The impact on the Aboriginal People who lived in these areas at the time was disastrous. The Taungurong People (north of Melbourne) had been pushed off their land with the over-grazing causing the supply of murnong and other native plants to greatly diminish. The people were so hungry that they would ' part with anything for a trifle to eat or drink '.

It's loss across the country broke the link for many Aborigional People during the colonization of the continent, and caused thousands of people to starve. This includes all Nations of the Kulin Nation, and neighbouring Countries that span most of south-eastern Australia.

"Mr Munro said there were millions of murnong or yam, all over the plain and that the kangaroos were so abundant that they came up to the door of their tents on one occasion and knocked down a child. Emue were also abundant and came near their tents. This was only 18 months ago; now there are none seen. "

Today, the Murnong is found in isolated pockets of Eucalypt woodlands, and it's difficult to find in the wild. If found, please don't harvest and their populations need to recover. Instead, grow your own and help bring them back across the region where they were once plentiful.

The Three Species

There are three known species of murnong, with each having different tuber sizes and growth habits. For growing as a food plant, we suggest microseris walteri or microseris scapigera. Microseris walteri has the best flavour, followed by scapigera.

Microseris lanceolata - Single fleshy root


Microseris walteri - Long, tapered root

Microseris scapigera - Several cylindrical or long-tapered



Planting in pots

Use premium, high-grade potting mix. Water the tube your murnong arrives in before transferring. Do not break the soil around the roots. Transplant the murnong by squeezing the tube at the bottom, and the top, on all four sides.
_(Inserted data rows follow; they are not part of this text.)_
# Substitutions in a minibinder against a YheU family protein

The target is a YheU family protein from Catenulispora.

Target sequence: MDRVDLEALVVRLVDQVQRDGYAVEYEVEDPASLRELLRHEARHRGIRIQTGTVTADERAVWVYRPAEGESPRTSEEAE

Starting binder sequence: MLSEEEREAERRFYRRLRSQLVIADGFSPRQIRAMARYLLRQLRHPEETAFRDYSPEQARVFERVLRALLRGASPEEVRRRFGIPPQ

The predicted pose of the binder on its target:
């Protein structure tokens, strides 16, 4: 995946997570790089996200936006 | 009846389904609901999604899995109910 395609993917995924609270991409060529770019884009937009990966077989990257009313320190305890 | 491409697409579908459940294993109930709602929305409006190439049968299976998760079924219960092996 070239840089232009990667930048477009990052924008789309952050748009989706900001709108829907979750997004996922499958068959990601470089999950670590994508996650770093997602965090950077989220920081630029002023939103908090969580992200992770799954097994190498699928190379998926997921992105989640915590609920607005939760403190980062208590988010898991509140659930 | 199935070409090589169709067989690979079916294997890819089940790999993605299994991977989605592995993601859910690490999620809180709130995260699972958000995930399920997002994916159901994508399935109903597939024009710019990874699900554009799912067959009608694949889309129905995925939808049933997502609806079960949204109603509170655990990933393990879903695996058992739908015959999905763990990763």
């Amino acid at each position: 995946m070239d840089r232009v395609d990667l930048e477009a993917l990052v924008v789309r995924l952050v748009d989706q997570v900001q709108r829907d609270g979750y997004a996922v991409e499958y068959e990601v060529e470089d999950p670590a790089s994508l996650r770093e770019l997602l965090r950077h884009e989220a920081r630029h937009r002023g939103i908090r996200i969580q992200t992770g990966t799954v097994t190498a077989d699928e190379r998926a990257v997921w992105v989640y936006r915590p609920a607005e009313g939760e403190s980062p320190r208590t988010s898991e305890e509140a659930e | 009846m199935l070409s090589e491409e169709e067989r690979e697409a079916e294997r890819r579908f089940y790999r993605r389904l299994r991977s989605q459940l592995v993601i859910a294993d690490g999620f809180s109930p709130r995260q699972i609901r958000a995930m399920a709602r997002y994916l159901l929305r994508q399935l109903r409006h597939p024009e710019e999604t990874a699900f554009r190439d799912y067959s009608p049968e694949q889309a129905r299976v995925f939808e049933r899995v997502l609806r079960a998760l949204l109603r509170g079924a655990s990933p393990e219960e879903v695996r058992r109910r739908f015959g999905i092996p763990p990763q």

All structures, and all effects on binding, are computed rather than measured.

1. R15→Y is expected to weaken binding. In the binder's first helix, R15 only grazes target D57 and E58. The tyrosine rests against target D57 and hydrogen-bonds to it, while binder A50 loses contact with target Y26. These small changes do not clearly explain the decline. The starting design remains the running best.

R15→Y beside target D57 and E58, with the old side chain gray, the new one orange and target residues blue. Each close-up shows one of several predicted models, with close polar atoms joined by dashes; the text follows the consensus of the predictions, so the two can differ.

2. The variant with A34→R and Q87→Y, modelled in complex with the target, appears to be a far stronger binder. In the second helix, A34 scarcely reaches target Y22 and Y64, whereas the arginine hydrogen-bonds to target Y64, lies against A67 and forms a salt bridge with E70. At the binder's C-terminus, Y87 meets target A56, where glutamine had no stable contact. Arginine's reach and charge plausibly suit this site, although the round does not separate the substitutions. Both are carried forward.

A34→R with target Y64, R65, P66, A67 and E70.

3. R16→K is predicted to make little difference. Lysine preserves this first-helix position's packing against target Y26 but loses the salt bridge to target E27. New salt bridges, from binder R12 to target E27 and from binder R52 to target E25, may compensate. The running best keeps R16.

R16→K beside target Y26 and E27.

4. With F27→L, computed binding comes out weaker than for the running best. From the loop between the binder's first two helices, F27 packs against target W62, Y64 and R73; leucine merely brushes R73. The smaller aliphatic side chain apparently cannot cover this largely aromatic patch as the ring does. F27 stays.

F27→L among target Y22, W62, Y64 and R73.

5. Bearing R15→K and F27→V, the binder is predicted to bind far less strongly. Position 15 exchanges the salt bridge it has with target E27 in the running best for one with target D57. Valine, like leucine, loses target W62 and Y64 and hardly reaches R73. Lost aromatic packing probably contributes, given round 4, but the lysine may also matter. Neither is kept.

Do not pull the plant by the leaves, instead flip upside down and wait for it to slide out by squeezing the tube. Ideal pot size is between 140mm and 300mm. Anything smaller or larger can cause issues. After planting, water generously with a seaweed solution or liquid compost.

Planting in soil

Murnongs tolerate all soil conditions except high saline soil. Dig a hole the same size as the tube your murnong arrives in. Break up the soil at the base of the planting hole. Mix in compost and slow releasing native plant fertilizer.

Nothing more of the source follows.